Indeed, multi-class share structures look here to stay. Increasingly, as companies such as Facebook (NASDAQ:FB) come public they are locking in control via voting mechanisms such as Google's super-voting Class B shares. Shareholders petitioned the move, and so it went to court. The argument is that the solidification of Sergey and Larry's control of the stock vote is a value that should be paid for, and so we had this strange settlement that really didn't address the core issue.
This issue, however, has been longstanding.
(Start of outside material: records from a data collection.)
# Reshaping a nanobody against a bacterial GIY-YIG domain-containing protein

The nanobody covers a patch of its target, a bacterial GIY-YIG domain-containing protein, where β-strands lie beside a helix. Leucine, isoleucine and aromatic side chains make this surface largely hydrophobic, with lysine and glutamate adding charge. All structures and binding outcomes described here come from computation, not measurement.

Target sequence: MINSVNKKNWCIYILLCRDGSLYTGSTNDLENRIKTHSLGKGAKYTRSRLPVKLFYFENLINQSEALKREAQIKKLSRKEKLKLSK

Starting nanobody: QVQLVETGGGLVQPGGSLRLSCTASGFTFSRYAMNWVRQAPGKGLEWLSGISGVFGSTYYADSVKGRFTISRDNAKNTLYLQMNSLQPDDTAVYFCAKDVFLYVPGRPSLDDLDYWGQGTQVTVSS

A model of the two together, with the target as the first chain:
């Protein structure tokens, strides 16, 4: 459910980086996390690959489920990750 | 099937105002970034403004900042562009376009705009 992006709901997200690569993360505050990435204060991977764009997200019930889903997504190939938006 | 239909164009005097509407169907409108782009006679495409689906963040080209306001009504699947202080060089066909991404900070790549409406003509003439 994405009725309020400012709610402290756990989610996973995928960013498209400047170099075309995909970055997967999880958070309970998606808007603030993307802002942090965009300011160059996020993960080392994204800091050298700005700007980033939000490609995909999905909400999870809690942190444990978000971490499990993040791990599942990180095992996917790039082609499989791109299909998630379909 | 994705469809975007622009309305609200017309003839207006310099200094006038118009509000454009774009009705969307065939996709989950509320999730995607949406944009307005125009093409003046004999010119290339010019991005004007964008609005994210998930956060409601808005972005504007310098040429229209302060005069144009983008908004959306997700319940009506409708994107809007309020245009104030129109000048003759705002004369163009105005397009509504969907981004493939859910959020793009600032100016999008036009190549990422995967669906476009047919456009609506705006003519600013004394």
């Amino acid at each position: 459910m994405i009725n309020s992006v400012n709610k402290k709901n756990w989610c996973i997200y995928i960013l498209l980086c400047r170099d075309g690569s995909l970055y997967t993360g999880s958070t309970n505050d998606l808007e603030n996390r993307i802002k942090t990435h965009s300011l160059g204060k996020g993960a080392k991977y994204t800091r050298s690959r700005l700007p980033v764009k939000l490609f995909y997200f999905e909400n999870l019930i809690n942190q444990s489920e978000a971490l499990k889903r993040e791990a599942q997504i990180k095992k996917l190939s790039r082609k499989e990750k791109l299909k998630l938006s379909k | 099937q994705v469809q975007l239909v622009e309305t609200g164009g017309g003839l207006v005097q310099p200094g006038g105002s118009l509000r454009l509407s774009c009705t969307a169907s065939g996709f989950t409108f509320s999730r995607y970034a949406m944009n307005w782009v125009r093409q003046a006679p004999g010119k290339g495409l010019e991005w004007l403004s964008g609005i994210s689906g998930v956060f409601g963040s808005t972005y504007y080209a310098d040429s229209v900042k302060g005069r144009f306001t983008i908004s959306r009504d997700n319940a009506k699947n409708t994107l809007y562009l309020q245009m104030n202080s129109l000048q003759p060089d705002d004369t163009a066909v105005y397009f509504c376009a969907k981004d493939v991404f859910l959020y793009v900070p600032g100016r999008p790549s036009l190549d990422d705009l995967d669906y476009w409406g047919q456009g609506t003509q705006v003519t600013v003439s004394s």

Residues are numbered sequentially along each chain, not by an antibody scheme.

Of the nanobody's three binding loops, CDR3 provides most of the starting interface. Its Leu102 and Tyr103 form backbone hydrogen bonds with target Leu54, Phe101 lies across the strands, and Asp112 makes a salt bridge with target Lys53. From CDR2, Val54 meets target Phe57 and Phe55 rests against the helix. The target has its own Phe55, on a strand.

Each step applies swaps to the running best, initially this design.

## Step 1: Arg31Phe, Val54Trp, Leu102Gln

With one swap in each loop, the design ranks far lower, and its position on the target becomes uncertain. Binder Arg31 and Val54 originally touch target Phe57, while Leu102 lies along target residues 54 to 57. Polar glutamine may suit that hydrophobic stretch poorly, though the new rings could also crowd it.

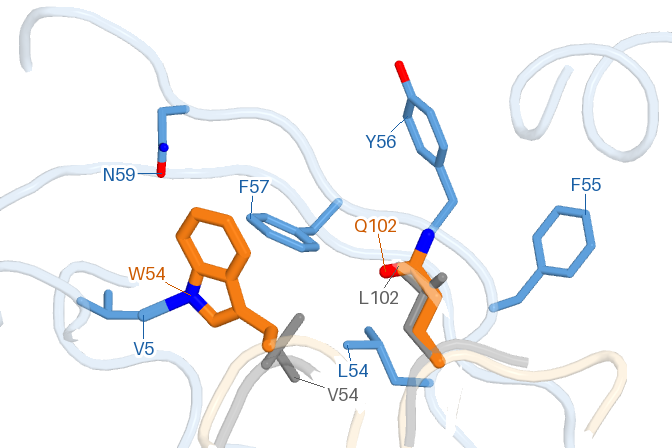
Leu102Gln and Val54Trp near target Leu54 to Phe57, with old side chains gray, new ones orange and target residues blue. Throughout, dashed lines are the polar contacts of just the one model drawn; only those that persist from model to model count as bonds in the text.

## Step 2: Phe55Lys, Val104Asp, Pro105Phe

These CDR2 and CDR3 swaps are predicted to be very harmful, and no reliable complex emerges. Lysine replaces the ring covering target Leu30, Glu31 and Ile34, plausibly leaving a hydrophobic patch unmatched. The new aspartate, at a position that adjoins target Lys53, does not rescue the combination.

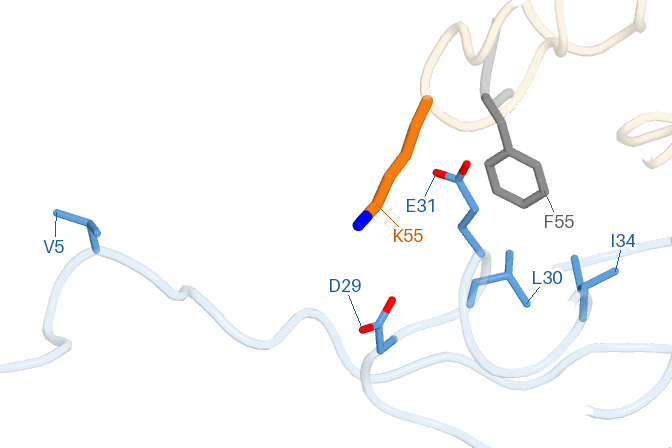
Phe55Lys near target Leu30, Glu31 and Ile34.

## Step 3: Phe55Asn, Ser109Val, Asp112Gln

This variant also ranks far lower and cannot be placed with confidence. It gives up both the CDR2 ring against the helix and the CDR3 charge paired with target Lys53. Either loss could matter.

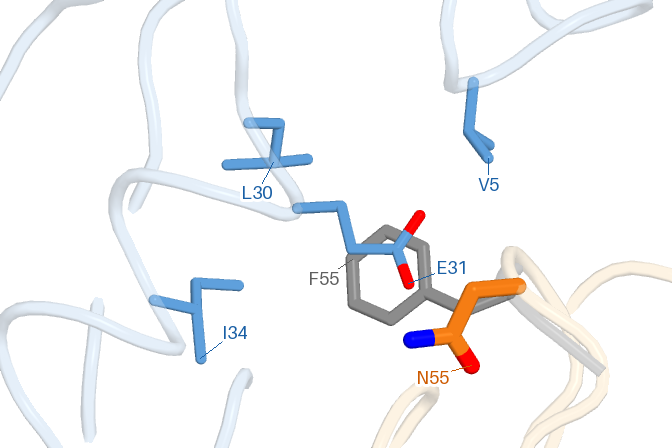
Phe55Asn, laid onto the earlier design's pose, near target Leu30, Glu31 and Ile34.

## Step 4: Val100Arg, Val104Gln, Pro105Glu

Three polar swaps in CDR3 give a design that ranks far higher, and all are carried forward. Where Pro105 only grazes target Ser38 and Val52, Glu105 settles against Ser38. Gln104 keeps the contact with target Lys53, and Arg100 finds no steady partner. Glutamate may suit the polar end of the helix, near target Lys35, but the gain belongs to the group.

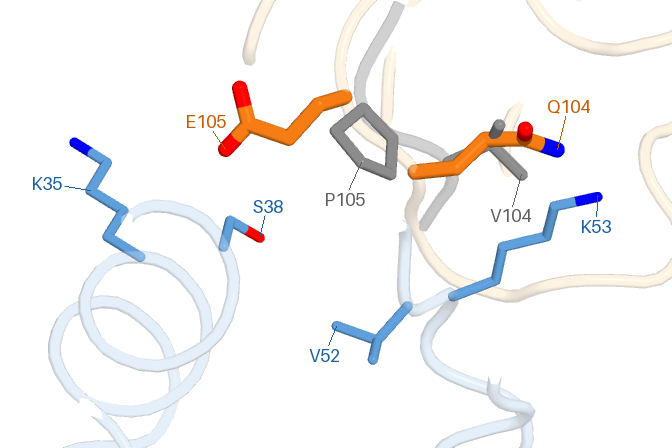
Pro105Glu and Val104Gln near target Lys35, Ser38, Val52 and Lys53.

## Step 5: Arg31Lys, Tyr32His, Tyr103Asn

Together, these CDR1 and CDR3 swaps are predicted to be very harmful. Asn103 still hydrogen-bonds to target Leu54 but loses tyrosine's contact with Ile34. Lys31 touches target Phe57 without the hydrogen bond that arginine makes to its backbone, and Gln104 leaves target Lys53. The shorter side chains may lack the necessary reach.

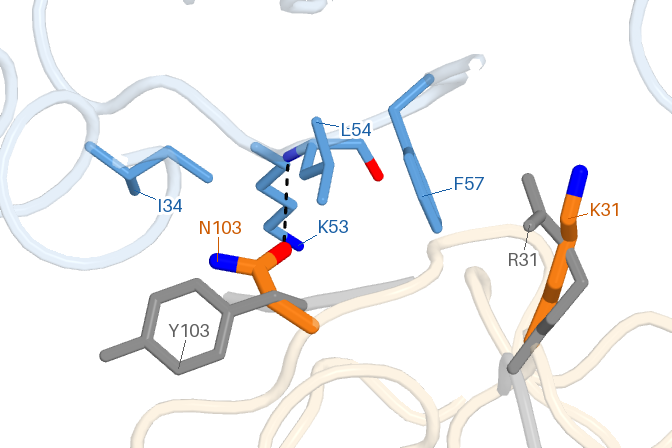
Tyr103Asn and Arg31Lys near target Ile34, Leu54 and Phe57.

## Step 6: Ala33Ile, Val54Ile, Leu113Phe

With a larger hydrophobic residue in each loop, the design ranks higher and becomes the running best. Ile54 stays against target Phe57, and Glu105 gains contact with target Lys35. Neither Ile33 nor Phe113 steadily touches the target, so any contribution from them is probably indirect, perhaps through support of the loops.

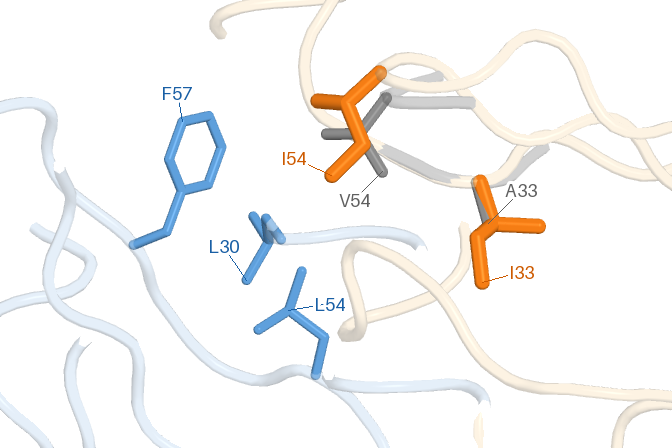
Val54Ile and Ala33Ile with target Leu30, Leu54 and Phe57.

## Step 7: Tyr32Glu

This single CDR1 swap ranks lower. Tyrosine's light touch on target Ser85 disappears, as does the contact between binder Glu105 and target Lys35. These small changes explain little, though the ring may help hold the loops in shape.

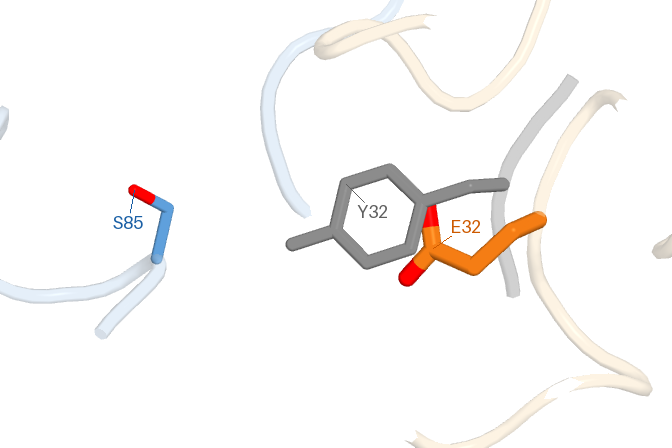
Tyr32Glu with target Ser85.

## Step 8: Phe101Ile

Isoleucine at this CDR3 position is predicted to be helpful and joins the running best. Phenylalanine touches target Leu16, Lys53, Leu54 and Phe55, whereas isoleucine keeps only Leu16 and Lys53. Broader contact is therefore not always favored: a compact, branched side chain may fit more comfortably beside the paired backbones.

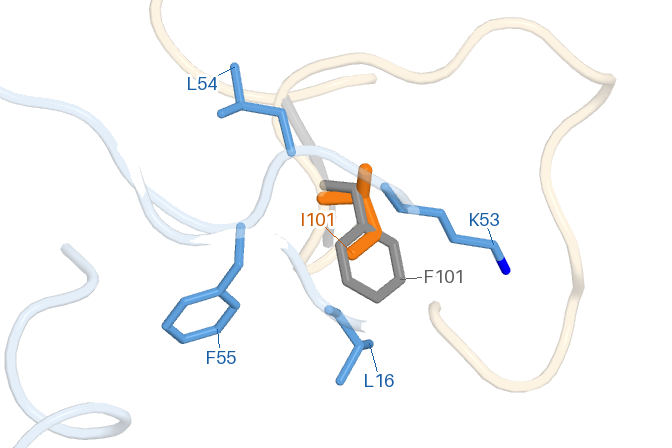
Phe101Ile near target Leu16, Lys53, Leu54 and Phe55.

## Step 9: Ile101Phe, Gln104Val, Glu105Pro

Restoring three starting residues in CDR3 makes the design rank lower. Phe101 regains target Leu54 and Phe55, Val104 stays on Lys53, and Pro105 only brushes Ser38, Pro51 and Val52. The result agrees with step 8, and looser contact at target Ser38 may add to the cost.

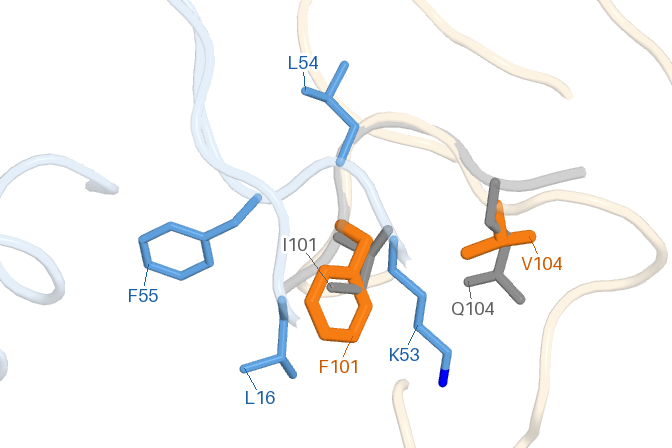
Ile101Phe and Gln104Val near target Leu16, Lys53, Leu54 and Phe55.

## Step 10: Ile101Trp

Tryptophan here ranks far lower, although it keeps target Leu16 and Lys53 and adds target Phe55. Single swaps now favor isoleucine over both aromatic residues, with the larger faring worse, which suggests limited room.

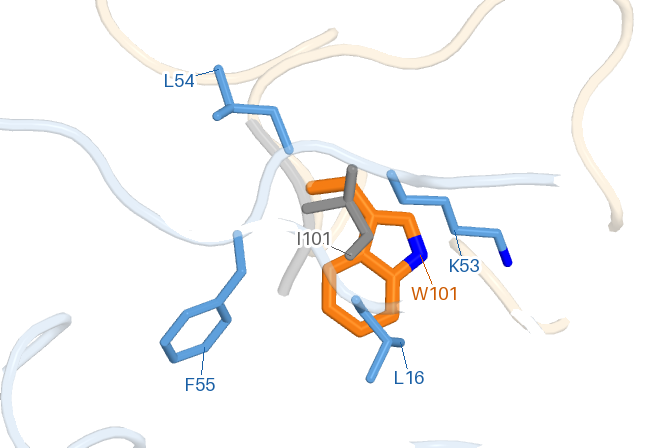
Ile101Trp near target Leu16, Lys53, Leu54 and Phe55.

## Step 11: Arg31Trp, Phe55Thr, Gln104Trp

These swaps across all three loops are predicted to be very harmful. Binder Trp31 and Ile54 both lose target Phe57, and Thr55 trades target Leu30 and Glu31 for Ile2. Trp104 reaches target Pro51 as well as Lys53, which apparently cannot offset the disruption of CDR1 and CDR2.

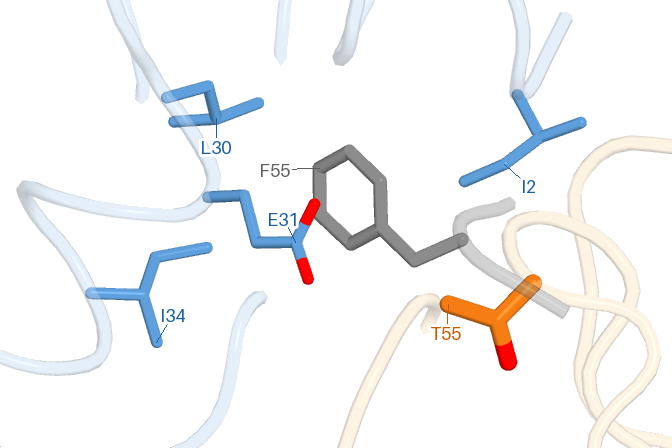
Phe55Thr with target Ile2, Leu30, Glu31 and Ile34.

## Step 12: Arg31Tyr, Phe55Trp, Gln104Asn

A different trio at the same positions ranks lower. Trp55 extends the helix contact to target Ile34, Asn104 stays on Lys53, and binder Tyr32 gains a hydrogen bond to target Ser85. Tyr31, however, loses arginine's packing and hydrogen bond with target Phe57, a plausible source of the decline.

When coming public with their original dual class structure, the founders commented, "In the transition to public ownership, we have set up a corporate structure that will make it harder for outside parties to take over or influence Google."
Skepticism of Activist Investors: A Slow Death for Stock Democracy?
In an era where activist investors like Carl Icahn and Bill Ackman increasingly become more vocal publicly (e.g., through social media outlets), perhaps their fight(s) will become more symbolic of our American ideals of democracy. Historically given nicknames like "corporate raiders," these activists have recently been shown in a new light as people who will hold managements and companies alike accountable for their practices.
The macro trend of our country, out of the industrial revolution, has been toward the ability of the public to control an interest in the arms of our industries. This ability to hold a small portion of a great American company while possibly collecting an income stream in the form of dividends is now as American as Coca-Cola, baseball, and apple pie. So I watch this trend toward tyrannical corporate control with a great sadness and skepticism. What's more American, after all, than the right of the people to vote?
I will hold the common stock through the split, but will likely sell my Class C shares and move the proceeds into the Class A stock. As Google compensates employees and uses the Class C shares in investment and acquisitions, I expect that the most liquid share class will see dilution and further splits while perpetually trading at a slight discount to voting stock.